Artificial blood from stem cells

Blood donations may become a thing of the past due to advances in stem cell technology, newspapers report. The Daily Telegraph says that a new way has been discovered of growing  “potentially unlimited supplies of blood in the lab”. Researchers in the USA have found that human embryonic stem cells – cells that can mature into a variety of cells in the body – can be turned into oxygen-carrying red blood cells.

This is laboratory research and it is still at an early stage. Although the findings show great potential, further work will be needed to explore the applications, drawbacks and safety issues of the technique before it could reach a stage where it would be possible to transplant these manufactured blood cells into a live recipient. For the foreseeable future, there will be no change to the current system of reliance upon blood donation, and hospital blood banks remain in great need of donated blood to meet constant demands.

Where did the story come from?

Shi-Jiang Lu and colleagues from Advanced Cell Technology, University of Illinois at Chicago, and the Mayo Clinic, US, carried out this research. No sources of funding are reported for this research. It was published in the peer-reviewed medical journal: Blood .

What kind of scientific study was this?

This was a laboratory study designed to demonstrate that it is possible for human embryonic stem cells to be formed and matured into oxygen-carrying red blood cells (erythrocytes) and produced on a large scale.

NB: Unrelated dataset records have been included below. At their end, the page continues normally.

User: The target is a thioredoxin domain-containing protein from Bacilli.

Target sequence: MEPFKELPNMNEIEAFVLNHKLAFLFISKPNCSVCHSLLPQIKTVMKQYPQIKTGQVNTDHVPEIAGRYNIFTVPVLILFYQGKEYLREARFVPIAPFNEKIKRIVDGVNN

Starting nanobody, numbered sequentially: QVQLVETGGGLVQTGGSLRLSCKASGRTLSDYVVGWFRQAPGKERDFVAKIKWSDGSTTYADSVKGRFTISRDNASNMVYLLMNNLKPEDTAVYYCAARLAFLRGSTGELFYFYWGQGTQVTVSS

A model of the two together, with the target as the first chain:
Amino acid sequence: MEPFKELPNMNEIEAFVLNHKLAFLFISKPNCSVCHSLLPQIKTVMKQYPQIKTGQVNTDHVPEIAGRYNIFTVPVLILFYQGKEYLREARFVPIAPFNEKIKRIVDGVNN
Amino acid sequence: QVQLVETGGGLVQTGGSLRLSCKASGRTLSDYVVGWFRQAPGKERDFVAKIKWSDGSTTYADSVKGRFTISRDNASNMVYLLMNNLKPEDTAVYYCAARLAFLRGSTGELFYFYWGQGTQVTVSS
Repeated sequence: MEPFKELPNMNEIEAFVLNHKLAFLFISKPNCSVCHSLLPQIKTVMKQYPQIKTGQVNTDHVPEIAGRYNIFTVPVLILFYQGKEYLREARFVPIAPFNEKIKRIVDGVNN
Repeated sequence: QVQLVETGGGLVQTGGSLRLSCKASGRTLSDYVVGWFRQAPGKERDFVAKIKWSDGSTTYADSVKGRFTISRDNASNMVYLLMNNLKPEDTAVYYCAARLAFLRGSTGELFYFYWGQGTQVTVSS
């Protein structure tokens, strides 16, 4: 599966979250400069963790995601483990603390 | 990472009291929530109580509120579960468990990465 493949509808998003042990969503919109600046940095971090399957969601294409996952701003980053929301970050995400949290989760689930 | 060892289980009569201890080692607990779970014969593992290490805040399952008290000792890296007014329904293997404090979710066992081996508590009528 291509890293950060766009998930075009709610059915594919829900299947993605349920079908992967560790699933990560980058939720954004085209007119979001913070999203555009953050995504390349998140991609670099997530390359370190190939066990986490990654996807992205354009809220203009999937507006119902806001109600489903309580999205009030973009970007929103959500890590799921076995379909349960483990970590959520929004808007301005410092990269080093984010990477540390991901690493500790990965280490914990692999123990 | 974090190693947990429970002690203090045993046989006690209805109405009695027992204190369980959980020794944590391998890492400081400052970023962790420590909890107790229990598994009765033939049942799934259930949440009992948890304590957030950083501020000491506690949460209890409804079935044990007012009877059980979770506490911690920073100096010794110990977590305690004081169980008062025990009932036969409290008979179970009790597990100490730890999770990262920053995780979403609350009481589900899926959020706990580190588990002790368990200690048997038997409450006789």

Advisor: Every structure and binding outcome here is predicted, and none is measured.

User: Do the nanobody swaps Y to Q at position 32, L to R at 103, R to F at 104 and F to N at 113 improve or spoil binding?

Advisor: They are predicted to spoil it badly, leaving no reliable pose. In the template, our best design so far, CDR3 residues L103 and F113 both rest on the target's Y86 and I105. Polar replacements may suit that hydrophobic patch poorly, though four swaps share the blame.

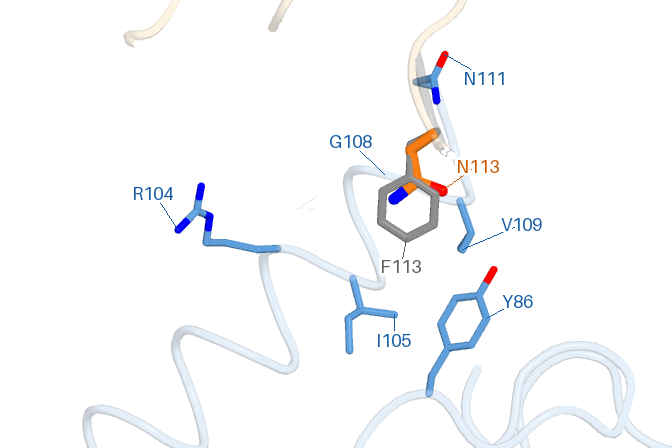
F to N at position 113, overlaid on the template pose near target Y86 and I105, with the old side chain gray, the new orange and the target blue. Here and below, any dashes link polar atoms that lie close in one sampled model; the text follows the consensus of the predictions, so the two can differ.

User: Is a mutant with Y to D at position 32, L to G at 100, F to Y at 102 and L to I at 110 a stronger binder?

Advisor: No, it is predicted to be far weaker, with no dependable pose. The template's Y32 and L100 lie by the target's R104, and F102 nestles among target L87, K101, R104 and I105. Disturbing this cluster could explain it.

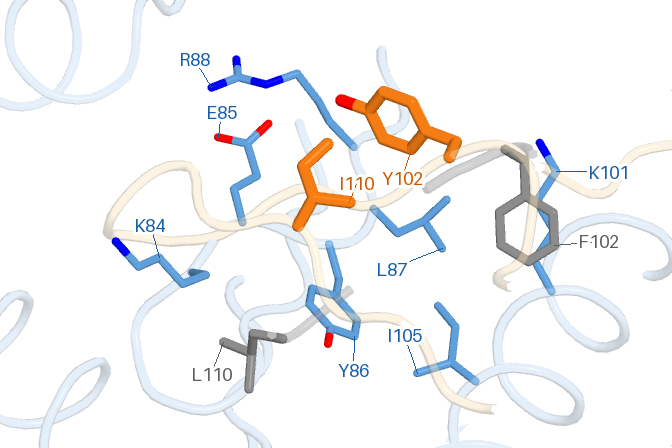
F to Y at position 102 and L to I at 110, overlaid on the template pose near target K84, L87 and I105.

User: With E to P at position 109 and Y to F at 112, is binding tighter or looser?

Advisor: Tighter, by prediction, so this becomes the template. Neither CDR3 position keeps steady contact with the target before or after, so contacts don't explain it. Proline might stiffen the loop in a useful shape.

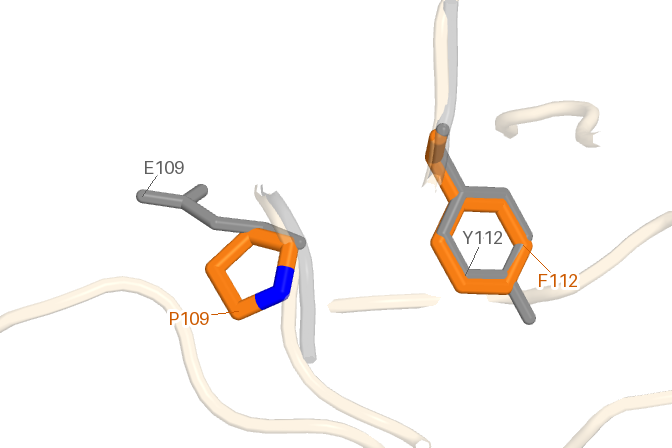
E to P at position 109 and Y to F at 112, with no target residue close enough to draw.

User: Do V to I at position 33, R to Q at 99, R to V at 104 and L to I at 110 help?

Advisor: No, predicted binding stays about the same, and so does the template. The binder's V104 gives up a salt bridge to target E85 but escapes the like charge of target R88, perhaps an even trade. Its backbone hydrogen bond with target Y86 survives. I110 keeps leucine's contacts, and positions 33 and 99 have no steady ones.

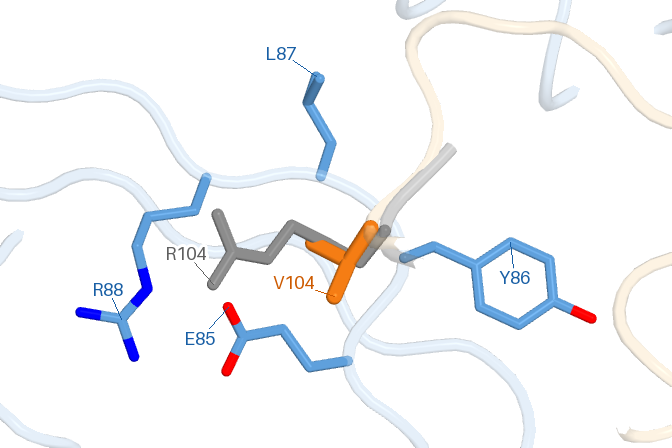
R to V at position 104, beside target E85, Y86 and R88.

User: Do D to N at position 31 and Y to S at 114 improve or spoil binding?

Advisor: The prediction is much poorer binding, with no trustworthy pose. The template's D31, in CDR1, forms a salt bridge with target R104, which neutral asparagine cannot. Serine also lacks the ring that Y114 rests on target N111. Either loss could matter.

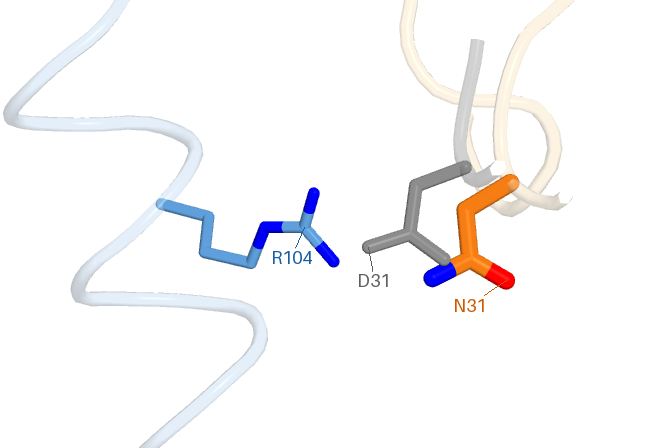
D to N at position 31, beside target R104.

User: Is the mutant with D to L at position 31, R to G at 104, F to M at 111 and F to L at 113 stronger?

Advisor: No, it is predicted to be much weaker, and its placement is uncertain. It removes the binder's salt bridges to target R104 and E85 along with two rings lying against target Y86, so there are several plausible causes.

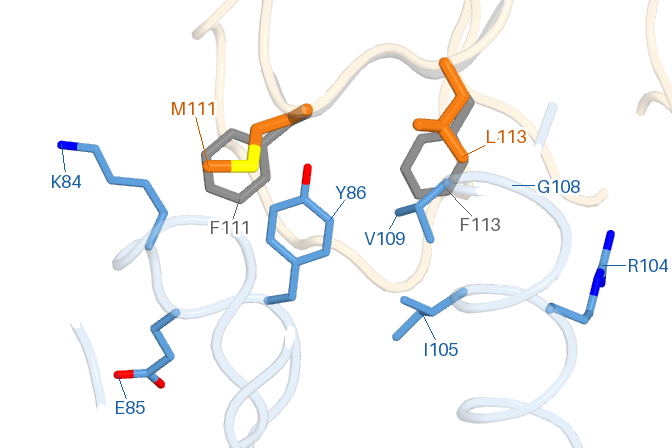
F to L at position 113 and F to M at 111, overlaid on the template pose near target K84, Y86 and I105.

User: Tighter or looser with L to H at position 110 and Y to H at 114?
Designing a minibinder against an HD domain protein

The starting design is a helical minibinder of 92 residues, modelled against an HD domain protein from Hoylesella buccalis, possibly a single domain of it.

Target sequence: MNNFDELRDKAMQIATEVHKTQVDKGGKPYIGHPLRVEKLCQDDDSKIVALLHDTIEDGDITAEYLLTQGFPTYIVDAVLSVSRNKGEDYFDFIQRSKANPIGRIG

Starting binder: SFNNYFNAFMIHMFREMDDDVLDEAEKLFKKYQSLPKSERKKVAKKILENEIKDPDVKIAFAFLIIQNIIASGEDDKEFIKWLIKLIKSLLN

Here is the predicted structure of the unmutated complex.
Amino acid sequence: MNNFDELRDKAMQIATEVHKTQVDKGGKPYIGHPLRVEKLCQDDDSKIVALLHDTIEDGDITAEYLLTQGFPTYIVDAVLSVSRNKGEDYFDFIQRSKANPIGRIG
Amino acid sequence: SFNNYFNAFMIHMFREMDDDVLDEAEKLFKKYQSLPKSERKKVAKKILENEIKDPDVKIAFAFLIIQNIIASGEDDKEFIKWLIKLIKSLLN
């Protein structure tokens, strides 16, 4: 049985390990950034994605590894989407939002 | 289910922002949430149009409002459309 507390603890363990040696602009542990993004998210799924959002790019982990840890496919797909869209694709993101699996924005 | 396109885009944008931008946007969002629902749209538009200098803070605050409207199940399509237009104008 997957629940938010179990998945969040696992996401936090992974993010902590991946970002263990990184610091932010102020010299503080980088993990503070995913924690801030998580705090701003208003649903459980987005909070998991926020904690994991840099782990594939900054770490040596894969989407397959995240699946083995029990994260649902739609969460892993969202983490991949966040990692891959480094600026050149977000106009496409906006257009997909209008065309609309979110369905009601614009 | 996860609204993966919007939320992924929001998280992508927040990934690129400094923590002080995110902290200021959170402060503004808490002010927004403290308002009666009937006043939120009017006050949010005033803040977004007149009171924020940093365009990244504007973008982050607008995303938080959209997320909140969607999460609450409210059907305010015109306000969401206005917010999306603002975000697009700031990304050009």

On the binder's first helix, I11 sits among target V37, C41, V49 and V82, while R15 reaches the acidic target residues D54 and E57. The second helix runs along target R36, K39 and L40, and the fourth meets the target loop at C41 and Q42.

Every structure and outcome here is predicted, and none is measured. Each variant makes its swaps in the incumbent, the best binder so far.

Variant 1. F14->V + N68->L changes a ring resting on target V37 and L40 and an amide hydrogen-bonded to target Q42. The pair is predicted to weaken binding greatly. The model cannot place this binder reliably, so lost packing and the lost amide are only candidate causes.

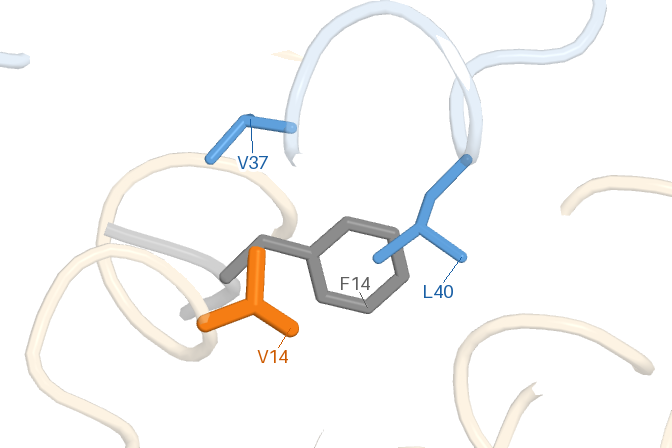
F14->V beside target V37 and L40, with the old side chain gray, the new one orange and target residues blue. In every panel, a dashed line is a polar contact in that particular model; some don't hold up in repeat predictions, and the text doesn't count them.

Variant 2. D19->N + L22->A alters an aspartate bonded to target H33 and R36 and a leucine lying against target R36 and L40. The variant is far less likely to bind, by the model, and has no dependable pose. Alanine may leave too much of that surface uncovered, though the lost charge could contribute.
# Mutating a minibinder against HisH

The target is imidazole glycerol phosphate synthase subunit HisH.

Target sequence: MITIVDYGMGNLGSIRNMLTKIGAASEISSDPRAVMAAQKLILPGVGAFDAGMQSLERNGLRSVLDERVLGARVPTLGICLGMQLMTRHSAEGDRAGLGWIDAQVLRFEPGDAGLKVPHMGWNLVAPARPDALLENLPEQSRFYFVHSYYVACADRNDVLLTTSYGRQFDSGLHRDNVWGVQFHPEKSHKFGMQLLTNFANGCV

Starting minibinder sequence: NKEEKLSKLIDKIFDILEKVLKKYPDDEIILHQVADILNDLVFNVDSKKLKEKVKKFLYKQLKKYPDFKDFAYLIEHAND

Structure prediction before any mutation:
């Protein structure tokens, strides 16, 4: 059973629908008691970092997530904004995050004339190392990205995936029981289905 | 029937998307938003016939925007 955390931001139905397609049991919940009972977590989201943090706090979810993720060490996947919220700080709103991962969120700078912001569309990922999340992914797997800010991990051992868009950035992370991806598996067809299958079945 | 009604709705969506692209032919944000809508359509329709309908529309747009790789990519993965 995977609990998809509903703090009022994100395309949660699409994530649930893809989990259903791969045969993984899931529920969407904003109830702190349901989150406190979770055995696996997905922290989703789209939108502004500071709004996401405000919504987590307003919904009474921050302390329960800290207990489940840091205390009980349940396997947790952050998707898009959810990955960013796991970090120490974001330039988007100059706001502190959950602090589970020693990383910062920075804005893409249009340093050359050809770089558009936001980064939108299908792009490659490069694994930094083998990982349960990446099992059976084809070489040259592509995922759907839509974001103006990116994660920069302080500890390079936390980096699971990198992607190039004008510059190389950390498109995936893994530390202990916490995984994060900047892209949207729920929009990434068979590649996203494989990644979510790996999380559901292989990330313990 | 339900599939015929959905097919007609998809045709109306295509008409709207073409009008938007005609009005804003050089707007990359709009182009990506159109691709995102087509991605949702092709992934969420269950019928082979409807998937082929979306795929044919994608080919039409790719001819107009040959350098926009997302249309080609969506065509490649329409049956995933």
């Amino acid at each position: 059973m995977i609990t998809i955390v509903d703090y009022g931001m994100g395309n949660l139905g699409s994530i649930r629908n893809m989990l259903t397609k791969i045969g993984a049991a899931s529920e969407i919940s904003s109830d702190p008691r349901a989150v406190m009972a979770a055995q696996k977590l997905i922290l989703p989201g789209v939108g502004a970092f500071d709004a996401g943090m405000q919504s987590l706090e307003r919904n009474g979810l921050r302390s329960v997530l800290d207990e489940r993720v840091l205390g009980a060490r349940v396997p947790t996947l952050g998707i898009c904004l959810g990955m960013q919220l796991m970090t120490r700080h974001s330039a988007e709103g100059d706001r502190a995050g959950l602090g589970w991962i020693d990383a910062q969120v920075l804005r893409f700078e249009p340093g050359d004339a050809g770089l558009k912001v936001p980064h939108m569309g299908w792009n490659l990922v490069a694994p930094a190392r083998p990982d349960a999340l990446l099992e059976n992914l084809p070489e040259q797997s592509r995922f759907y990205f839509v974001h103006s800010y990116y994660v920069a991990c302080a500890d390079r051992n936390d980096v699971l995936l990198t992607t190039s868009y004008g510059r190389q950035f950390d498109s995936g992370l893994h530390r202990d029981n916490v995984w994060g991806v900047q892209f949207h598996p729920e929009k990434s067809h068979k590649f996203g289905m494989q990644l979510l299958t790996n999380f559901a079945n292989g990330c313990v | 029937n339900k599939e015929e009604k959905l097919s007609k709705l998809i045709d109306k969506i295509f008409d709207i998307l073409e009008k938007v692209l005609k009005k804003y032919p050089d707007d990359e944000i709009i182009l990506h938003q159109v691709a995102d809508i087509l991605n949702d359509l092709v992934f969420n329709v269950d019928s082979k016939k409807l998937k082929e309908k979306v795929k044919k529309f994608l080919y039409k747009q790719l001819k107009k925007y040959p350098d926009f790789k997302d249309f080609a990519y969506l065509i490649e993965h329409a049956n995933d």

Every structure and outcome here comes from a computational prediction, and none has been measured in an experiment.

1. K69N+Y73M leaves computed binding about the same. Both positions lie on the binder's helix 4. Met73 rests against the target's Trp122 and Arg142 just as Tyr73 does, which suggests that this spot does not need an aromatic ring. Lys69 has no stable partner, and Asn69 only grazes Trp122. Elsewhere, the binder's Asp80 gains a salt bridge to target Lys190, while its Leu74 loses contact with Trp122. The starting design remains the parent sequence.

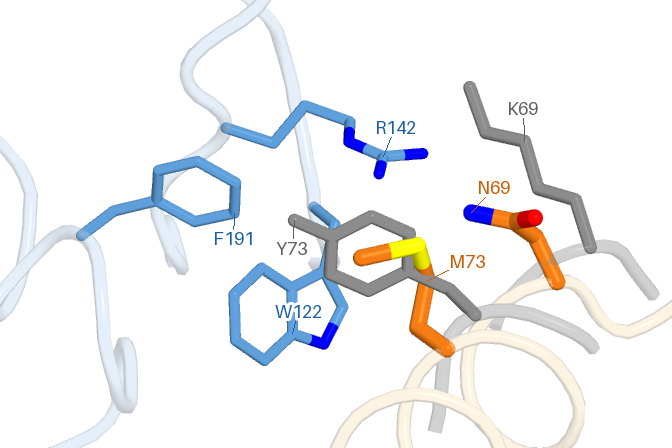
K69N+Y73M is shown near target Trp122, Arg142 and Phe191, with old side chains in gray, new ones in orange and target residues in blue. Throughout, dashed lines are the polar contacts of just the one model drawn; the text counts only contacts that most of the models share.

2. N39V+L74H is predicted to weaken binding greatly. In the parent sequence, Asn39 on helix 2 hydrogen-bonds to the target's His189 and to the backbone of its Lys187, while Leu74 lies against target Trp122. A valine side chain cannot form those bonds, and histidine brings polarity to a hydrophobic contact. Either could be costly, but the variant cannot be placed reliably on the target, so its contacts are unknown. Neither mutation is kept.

The researchers used four different stem cell lines (reported by code names in the journal paper) and a complex three-week laboratory procedure involving four stages to generate and mature red blood cells. The stages involved forming the red blood cell line from the undifferentiated stem cells, forming and expanding blast cells from which the red cells would develop, differentiating the blast cells into red cells and then “enriching” the red cells.

The resulting red blood cells were washed in an antibody mixture and stained so that the researchers could examine the cell structure. Another laboratory method was used to assess the capacity for the cells to carry oxygen. The red blood cells were also assessed for their characteristic “blood type”, by looking for A or B and rhesus antigen markers on the cell surface (“O” type blood – rhesus negative cells without A, B or rhesus antigens – are ideal, as these can be transfused into people with any blood type).

What were the results of the study?

The researchers found that, on examination, the cells produced still expressed foetal and embryonic structures; however, after maturation they also expressed a particular structure (a beta-globin chain) which is a feature of red blood cells in adults. After culture in the lab, expression of this chain increased from 0% to over 16%.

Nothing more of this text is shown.